* **THE TASK**: Please output the section of the listing below that opens with the line containing "Numbering is sequential" and closes with the line containing "## Variant 1: A103→S", exactly and with nothing else.

+ + + +

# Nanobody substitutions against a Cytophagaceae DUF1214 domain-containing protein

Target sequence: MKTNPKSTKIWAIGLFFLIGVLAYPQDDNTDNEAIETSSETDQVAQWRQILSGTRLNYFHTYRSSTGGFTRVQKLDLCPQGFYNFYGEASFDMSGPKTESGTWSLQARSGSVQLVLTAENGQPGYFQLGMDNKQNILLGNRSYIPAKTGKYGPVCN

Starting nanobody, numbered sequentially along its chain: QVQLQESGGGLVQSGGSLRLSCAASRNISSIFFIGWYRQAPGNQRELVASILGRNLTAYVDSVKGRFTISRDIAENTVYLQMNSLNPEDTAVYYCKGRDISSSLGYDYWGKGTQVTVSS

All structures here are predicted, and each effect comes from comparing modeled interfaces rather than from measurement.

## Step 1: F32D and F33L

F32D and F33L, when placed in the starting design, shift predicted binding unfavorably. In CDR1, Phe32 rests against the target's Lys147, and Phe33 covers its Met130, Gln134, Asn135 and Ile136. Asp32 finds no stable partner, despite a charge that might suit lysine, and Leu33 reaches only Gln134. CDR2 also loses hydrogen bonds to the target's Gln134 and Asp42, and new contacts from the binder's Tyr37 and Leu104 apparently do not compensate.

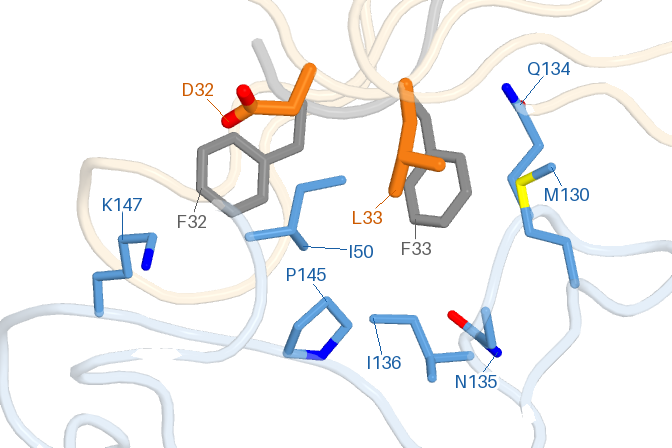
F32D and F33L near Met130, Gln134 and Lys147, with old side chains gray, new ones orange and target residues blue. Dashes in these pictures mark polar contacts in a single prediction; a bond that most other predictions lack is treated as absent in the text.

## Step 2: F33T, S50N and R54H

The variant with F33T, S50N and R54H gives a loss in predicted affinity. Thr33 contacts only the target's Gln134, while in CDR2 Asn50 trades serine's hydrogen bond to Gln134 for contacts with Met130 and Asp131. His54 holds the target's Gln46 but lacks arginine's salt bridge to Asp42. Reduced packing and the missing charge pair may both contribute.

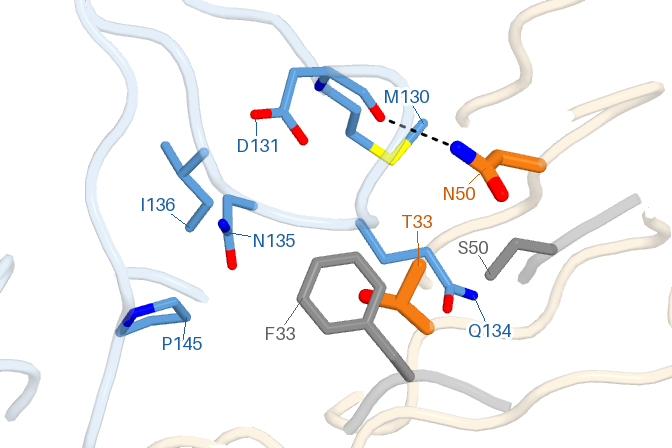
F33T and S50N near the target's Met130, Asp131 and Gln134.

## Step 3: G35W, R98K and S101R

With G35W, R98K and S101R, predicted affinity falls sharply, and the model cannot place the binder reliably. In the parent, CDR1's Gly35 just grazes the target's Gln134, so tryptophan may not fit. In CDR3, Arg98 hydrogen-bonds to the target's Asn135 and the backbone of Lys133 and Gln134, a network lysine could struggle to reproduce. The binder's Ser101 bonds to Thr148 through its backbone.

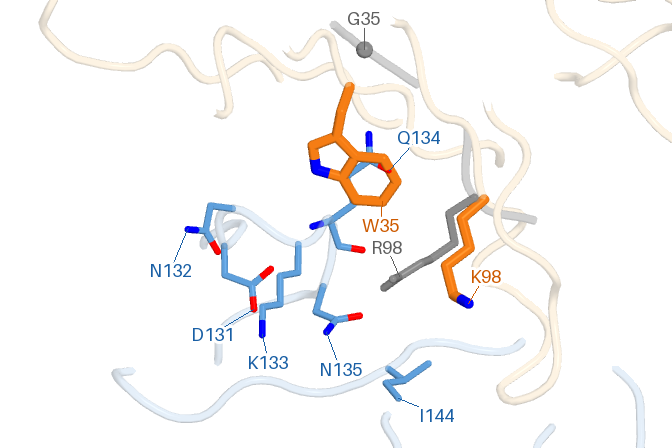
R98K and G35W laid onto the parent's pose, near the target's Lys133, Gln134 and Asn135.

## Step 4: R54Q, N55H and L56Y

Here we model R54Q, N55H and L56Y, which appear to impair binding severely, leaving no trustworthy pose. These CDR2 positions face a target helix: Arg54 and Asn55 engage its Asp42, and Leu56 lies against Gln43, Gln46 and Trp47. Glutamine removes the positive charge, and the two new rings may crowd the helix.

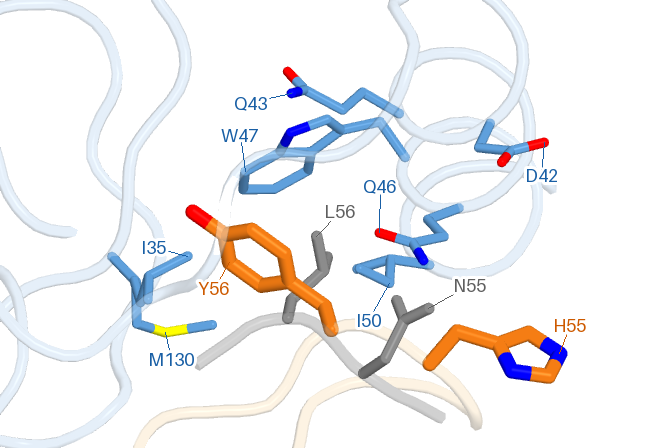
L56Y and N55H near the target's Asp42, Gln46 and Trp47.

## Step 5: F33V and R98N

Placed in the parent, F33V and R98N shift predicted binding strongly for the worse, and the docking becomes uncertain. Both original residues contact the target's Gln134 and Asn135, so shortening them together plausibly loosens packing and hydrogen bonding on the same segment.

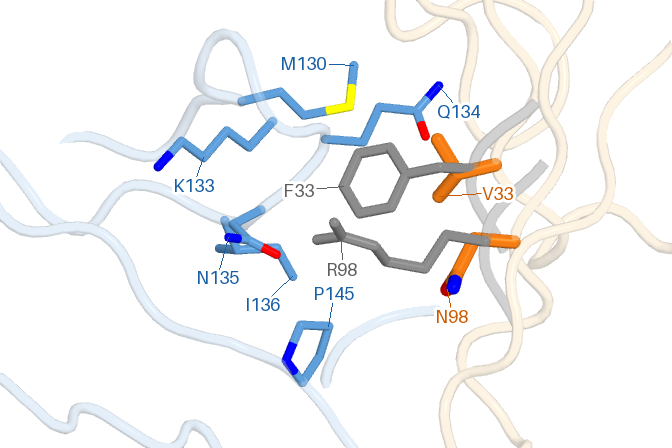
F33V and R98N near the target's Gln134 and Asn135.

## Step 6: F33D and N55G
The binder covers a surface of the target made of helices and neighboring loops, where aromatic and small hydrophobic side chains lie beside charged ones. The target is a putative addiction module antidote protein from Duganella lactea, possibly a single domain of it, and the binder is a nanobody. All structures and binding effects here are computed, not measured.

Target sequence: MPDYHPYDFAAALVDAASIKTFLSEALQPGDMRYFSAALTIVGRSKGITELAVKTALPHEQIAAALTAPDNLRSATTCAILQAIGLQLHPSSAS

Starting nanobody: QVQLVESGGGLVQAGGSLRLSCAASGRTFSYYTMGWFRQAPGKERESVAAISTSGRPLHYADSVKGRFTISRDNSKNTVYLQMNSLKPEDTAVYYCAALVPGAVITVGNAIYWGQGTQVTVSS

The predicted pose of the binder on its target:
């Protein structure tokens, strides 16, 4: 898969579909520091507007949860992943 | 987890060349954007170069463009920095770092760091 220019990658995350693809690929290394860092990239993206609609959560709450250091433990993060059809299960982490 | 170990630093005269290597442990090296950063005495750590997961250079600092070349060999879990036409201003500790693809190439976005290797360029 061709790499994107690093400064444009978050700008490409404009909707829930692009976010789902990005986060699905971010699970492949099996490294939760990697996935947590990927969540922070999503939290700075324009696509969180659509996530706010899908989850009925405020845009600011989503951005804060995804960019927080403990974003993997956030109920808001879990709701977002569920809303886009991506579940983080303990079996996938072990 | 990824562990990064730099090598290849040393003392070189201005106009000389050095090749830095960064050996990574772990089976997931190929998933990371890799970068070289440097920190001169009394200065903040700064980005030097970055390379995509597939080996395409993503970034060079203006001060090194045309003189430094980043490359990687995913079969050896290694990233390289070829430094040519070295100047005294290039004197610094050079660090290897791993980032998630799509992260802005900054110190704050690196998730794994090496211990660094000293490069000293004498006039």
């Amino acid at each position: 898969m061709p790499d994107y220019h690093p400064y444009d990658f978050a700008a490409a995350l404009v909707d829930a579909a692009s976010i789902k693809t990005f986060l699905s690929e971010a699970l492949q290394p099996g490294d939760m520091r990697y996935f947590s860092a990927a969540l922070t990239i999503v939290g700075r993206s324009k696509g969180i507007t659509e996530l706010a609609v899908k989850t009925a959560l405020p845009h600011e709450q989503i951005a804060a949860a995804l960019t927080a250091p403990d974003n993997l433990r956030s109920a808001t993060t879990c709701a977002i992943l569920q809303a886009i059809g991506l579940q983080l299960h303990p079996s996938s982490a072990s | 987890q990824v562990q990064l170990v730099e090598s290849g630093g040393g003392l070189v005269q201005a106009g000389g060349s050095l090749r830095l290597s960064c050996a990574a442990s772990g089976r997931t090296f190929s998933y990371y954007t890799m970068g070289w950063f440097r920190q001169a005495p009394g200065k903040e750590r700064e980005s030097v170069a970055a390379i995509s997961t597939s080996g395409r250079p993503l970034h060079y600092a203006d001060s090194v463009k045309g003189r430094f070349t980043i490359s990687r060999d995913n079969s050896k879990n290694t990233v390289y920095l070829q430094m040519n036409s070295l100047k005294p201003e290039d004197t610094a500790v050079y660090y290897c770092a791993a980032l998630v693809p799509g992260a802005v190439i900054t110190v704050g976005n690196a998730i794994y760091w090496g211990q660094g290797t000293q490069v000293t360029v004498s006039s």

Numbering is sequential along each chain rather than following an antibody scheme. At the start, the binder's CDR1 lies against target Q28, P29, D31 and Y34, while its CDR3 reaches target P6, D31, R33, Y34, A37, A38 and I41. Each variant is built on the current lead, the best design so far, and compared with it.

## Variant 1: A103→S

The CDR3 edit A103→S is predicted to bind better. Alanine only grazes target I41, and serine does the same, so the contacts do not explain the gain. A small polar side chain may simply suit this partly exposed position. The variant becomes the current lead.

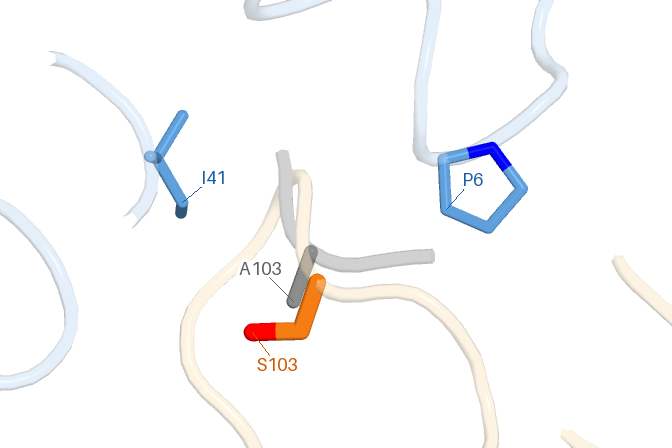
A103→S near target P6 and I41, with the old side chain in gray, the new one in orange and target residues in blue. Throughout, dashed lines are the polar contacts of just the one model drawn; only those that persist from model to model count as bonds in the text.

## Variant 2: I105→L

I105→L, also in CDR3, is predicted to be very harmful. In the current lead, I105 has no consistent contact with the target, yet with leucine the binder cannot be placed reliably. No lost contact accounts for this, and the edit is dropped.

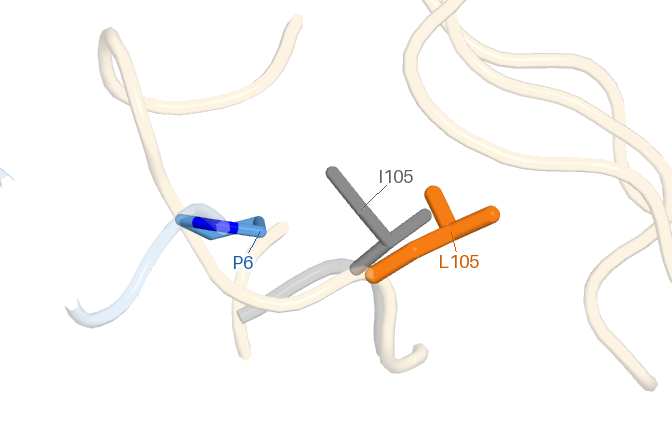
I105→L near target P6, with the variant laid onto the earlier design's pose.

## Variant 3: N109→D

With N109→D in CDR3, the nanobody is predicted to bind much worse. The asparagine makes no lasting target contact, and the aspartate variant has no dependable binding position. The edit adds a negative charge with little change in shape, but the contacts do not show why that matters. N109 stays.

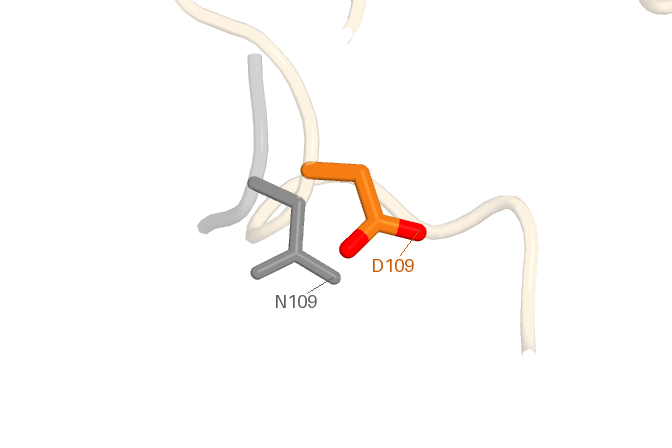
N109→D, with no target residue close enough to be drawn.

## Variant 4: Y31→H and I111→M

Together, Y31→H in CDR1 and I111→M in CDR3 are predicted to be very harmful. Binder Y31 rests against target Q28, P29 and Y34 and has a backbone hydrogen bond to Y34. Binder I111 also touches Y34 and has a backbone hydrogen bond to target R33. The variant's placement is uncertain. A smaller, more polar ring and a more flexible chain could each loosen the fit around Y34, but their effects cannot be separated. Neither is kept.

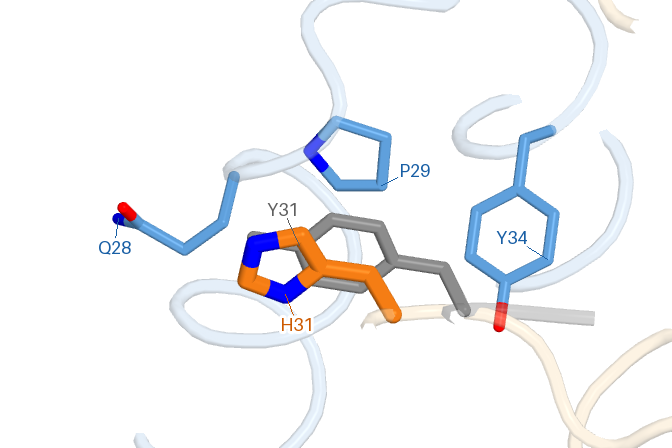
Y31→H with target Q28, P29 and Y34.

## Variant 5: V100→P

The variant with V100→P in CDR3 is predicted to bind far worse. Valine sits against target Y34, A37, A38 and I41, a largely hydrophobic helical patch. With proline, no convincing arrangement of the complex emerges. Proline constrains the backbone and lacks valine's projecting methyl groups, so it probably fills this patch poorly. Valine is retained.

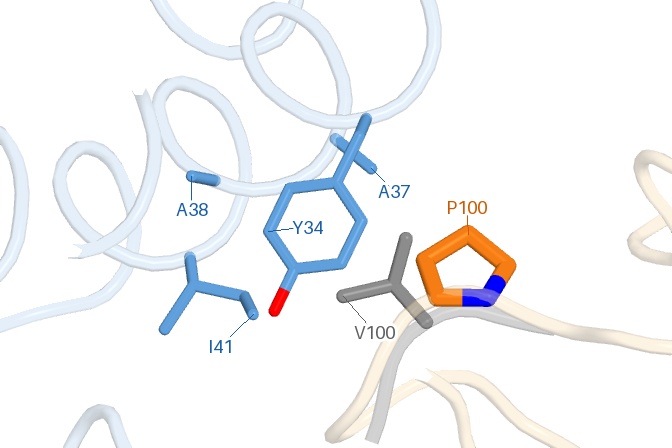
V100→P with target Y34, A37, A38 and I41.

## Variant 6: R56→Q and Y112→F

+ + + +

* **ANSWER FOR THE TASK**:
Numbering is sequential along each chain rather than following an antibody scheme. At the start, the binder's CDR1 lies against target Q28, P29, D31 and Y34, while its CDR3 reaches target P6, D31, R33, Y34, A37, A38 and I41. Each variant is built on the current lead, the best design so far, and compared with it.

## Variant 1: A103→S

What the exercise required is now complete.